The Case for Faith (3)
For years, skeptics have assailed the Bible as a book of pious pronouncements, and scientists like Carl Sagan claimed science would prove the Bible to be unreliable.
This question of the historical reliability of the Bible was a major stumbling block for journalist Lee Strobel before his conversion. So, like any good journalist, he decided to investigate. He turned to theologian Norman Geisler, an expert on the historicity of the Bible. Their conversation is recorded in Strobel's excellent new book, The Case for Faith.
First, Geisler said, the accuracy of the Bible is backed up by thousands of archeological finds. For instance, the stories of Abraham, Isaac, and Jacob were once considered legends -- but archeological evidence has done much to corroborate them.
The same goes for the Genesis account of Sodom and Gomorrah. The tale of how God destroyed these two cities for their sexual sin was once dismissed as a myth. But "evidence has been uncovered proving that all five of the cities mentioned in Genesis were, in fact, situated just as the Old Testament said," Geisler said.

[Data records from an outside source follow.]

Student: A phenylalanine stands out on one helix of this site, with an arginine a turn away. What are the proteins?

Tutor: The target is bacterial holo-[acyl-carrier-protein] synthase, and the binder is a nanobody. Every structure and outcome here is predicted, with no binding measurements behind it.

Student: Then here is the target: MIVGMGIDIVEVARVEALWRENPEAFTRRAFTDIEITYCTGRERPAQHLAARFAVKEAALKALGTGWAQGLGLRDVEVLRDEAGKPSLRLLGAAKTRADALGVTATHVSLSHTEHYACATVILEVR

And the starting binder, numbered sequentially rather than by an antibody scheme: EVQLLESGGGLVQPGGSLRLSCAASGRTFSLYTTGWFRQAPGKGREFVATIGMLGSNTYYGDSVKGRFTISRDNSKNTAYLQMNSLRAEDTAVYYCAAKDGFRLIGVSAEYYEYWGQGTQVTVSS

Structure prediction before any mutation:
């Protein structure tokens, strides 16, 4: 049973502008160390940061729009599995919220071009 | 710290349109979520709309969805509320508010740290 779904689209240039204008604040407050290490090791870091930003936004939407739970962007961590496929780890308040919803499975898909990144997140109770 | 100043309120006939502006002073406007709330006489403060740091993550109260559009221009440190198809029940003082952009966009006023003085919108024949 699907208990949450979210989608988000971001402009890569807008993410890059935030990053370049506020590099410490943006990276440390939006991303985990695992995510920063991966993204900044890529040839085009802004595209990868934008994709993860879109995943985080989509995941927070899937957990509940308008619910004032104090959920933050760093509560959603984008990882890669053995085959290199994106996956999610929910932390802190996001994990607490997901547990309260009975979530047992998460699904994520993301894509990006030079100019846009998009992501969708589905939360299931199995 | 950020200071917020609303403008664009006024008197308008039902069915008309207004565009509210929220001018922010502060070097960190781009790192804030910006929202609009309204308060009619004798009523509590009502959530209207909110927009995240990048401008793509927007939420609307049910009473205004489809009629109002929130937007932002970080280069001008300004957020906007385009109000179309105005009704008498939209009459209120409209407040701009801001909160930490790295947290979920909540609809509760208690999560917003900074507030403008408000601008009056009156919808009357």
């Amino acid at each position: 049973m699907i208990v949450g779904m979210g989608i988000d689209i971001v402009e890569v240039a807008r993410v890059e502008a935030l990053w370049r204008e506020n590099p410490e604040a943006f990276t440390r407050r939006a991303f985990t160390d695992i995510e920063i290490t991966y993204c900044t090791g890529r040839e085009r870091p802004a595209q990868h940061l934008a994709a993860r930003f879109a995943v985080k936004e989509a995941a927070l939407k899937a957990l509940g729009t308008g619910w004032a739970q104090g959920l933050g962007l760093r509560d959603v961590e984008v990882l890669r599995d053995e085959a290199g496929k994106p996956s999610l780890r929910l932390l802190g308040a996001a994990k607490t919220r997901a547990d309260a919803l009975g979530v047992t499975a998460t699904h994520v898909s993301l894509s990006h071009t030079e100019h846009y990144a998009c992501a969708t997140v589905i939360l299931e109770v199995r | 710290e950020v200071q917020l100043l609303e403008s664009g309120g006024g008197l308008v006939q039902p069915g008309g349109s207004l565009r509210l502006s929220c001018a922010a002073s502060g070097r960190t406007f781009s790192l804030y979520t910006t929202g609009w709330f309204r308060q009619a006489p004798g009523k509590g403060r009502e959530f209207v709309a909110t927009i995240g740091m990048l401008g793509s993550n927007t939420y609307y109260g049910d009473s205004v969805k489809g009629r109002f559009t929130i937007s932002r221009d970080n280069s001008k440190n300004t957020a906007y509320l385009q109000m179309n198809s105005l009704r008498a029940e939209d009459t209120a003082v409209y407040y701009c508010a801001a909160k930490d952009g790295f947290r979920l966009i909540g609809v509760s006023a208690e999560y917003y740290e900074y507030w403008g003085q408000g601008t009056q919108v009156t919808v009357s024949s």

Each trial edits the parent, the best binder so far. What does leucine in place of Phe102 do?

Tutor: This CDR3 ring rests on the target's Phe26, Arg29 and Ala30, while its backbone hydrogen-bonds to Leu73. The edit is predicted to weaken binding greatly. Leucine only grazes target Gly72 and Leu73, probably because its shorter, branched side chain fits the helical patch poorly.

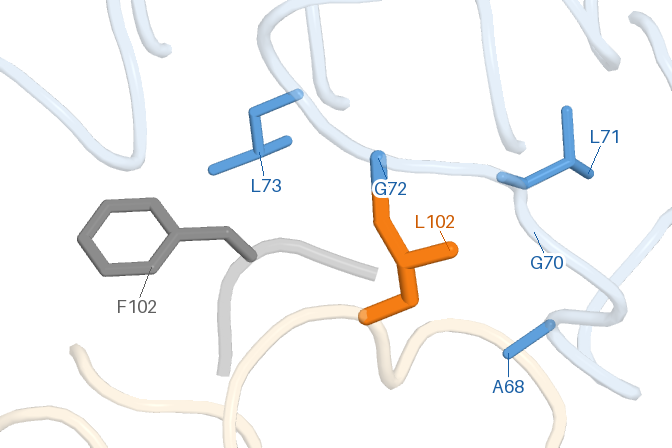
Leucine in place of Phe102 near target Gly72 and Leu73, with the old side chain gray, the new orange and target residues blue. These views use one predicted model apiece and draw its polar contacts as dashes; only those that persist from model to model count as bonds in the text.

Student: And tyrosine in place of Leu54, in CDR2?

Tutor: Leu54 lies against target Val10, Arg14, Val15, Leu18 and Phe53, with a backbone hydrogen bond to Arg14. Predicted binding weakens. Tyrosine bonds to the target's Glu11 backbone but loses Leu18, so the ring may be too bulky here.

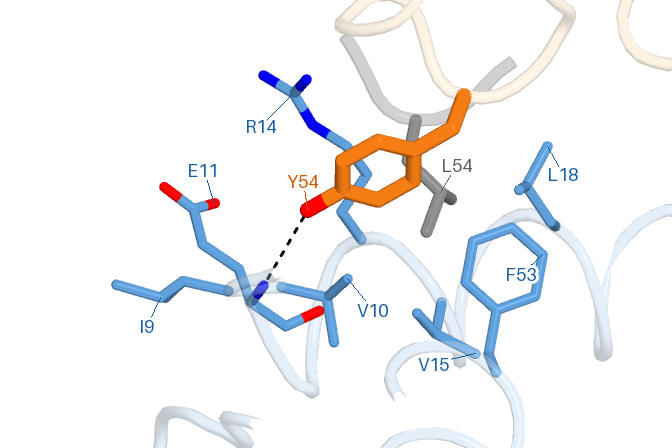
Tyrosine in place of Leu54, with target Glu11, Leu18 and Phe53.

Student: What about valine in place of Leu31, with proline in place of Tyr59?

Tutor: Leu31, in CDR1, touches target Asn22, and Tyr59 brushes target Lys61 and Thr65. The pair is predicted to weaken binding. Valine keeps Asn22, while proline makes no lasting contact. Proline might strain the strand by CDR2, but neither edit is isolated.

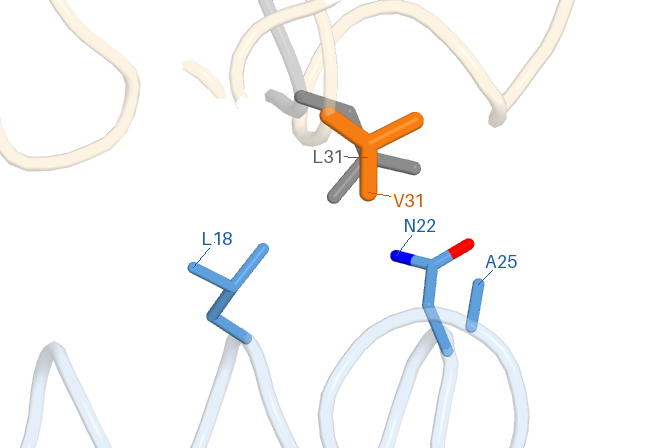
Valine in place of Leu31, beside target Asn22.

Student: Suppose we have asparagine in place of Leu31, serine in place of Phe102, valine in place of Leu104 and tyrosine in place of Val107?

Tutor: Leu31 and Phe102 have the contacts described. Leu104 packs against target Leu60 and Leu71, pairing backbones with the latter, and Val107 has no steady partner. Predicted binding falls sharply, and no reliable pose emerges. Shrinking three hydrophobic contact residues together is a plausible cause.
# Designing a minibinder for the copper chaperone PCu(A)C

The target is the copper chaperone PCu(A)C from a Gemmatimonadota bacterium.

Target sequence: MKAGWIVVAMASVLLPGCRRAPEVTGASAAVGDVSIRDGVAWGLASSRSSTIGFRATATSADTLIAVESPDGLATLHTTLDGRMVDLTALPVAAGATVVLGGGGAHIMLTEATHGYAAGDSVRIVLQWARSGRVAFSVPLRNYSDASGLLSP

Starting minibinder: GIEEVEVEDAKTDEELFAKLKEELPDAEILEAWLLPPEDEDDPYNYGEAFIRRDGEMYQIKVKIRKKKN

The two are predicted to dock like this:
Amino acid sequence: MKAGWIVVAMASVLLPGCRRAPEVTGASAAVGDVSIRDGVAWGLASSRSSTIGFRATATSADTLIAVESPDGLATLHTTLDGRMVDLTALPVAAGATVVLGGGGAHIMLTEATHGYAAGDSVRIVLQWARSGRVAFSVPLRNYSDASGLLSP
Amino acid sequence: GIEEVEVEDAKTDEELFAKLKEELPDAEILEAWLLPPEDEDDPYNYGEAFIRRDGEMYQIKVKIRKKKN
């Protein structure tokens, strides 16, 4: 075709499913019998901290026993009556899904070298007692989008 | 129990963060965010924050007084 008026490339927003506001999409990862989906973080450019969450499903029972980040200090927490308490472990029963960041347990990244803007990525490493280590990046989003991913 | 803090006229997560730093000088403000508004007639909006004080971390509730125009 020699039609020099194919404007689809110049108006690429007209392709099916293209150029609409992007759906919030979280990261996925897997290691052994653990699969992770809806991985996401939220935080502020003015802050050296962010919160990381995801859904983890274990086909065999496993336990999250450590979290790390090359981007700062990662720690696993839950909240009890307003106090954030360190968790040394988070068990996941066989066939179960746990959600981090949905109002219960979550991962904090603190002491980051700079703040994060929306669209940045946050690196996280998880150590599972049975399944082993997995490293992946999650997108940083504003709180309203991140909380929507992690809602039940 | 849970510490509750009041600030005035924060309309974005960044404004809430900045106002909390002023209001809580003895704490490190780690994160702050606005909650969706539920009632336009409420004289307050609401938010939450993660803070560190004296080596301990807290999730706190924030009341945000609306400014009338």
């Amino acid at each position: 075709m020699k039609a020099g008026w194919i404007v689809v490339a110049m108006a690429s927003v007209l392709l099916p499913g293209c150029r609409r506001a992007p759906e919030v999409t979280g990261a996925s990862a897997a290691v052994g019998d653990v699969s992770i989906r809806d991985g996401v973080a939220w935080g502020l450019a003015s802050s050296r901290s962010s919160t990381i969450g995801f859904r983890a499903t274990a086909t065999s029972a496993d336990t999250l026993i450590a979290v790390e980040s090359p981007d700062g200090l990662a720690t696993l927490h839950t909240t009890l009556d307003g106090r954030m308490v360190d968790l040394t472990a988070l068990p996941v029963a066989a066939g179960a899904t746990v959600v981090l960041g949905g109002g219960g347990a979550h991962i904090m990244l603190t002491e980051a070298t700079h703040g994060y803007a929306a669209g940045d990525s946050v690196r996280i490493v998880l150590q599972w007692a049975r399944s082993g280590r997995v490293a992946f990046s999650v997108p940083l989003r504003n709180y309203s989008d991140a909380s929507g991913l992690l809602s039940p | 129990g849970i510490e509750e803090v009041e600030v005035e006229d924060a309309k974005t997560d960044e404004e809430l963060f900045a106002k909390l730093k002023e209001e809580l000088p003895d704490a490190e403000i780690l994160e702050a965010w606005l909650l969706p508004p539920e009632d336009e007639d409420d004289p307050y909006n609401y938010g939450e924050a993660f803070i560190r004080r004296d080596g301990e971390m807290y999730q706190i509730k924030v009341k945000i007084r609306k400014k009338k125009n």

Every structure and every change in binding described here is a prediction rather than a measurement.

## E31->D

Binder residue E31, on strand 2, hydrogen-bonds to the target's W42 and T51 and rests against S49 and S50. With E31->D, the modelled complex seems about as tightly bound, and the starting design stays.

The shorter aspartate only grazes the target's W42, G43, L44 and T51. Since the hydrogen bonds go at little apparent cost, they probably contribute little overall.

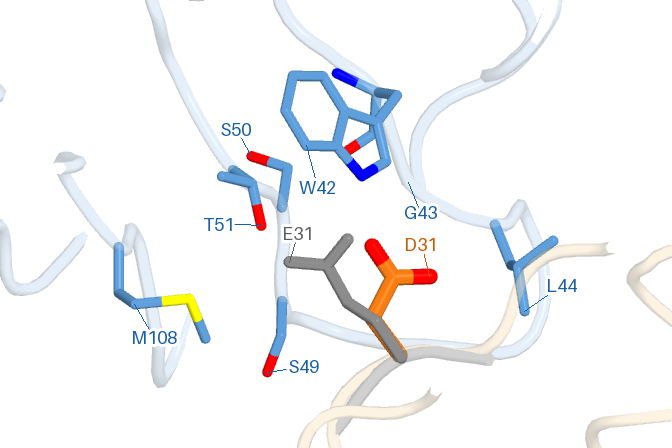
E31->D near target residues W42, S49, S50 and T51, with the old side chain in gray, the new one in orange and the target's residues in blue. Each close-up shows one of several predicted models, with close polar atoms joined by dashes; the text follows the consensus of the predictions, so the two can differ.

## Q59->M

And archaeologist Clifford Wilson says there is "permanent evidence of the great conflagration that took place in the long distant past."
Archeology has corroborated many other Biblical details, as well. There's evidence confirming the Jewish captivity. Every Old Testament reference to an Assyrian king has been proven correct. During the 1960s, an excavation confirmed that the Israelites could indeed have entered Jerusalem by way of a tunnel during the reign of King David.
And then there's the evidence that the world had a single language at one time, just as Genesis teaches. Biblical accounts of the burial of Saul -- once thought to be in error -- have also held up under secular scrutiny.
Critics used to say there was no evidence that the Hittites existed. But now, Geisler says, "archaeologists digging in modern Turkey have discovered the records of the Hittites."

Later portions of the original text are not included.